Improvement of Graft Survival by Surface Modification With Poly(ethylene glycol)-Lipid and Urokinase in Intraportal Islet Transplantation

Abstract

Transplantation of pancreatic islets of Langerhans (islets) has been successfully used to treat insulin-dependent diabetes mellitus. However, it remains an experimental procedure, and some technical aspects should be improved. Among these issues, early graft loss induced by instant blood-mediated inflammatory reactions (IBMIR) is an urgent obstacle to overcome. Coating of islet surface with bioactive molecules has been studied as a method to inhibit IBMIR. Poly(ethylene glycol) (PEG)-lipid or PEG-urokinase was immobilized onto islets through hydrophobic interaction and DNA hybridization. Efficacy of surface modification for the inhibition of IBMIR was evaluated using a syngenic mouse transplantation model.
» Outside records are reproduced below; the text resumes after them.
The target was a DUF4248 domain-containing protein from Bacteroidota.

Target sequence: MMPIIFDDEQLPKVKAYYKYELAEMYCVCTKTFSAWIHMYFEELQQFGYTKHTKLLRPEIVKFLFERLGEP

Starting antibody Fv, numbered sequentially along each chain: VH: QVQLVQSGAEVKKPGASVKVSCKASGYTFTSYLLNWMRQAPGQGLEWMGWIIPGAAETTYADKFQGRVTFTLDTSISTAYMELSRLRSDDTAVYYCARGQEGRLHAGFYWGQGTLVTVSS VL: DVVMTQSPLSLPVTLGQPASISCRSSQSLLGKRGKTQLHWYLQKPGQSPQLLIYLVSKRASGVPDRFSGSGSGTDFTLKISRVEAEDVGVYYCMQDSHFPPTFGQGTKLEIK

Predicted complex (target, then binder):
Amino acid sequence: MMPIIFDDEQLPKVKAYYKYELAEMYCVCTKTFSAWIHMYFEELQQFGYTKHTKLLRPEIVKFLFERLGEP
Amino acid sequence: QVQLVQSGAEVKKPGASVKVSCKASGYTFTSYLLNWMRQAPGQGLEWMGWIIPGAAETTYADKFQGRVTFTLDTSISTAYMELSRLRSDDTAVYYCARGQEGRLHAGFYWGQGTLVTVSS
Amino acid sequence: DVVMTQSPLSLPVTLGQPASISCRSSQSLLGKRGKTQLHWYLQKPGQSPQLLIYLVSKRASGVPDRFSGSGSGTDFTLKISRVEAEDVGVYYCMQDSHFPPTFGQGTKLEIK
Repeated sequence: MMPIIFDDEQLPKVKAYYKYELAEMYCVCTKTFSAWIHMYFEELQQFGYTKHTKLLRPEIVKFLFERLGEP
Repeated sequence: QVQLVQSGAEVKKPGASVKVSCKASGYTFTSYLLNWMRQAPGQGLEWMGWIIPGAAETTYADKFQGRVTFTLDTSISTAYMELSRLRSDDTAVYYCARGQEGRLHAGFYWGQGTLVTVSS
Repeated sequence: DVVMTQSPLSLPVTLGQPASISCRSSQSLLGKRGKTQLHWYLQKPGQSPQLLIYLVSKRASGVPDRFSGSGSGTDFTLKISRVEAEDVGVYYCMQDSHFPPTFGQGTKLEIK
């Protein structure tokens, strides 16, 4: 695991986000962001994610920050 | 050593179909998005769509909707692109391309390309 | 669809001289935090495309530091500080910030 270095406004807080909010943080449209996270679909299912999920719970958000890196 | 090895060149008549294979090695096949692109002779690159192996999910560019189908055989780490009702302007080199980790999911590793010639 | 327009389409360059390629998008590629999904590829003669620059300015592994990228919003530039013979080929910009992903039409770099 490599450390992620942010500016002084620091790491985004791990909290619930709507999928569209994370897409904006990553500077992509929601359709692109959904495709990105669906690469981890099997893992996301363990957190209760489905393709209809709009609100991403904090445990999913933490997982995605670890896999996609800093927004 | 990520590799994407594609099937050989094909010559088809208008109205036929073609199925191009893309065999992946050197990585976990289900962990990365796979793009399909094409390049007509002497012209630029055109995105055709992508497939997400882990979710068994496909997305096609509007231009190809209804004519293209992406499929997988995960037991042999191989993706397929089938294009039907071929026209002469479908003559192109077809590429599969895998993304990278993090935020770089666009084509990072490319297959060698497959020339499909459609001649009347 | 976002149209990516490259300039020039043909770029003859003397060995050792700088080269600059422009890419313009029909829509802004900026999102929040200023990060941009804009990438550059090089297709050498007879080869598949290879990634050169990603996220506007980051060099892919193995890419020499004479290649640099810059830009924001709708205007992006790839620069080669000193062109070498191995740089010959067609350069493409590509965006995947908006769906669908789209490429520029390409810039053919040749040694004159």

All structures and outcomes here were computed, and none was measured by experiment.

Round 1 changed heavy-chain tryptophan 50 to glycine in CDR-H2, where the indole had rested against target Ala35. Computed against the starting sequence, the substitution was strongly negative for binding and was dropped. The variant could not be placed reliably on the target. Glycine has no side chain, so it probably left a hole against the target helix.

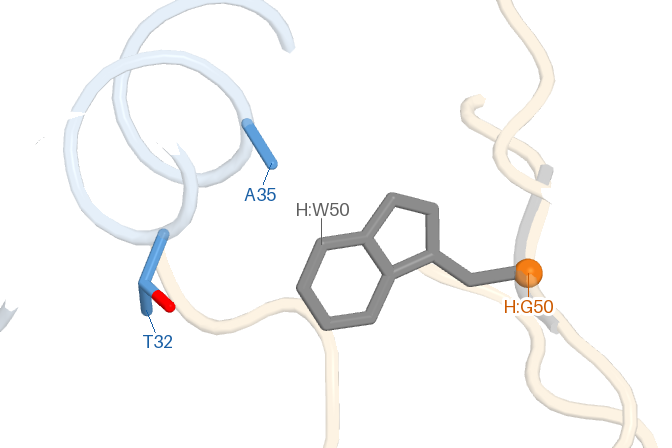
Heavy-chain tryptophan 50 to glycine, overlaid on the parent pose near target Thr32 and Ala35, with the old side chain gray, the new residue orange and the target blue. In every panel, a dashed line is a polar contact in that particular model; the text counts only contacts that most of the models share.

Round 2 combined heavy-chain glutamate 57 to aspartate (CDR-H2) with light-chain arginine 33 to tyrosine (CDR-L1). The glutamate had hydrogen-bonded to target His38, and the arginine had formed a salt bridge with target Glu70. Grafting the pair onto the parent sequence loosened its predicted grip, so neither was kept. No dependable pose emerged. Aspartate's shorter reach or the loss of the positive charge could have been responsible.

Outcomes evaluated were blood insulin levels immediately after transplantation, blood glucose levels, and histochemical analyses of transplanted islets within the liver. Insulin level sharply increased after transplantation in recipient mice with naive islets but remained low in recipients with surface-modified islets. A total of 250 naive islets or 125 modified islets were needed to normalize blood glucose levels of the diabetic mouse model. These results indicate that surface modification of islets effectively protects against IBMIR. Surface modification of islets with PEG-lipid or PEG-urokinase is a potential useful technology in the clinical application of islet transplantation.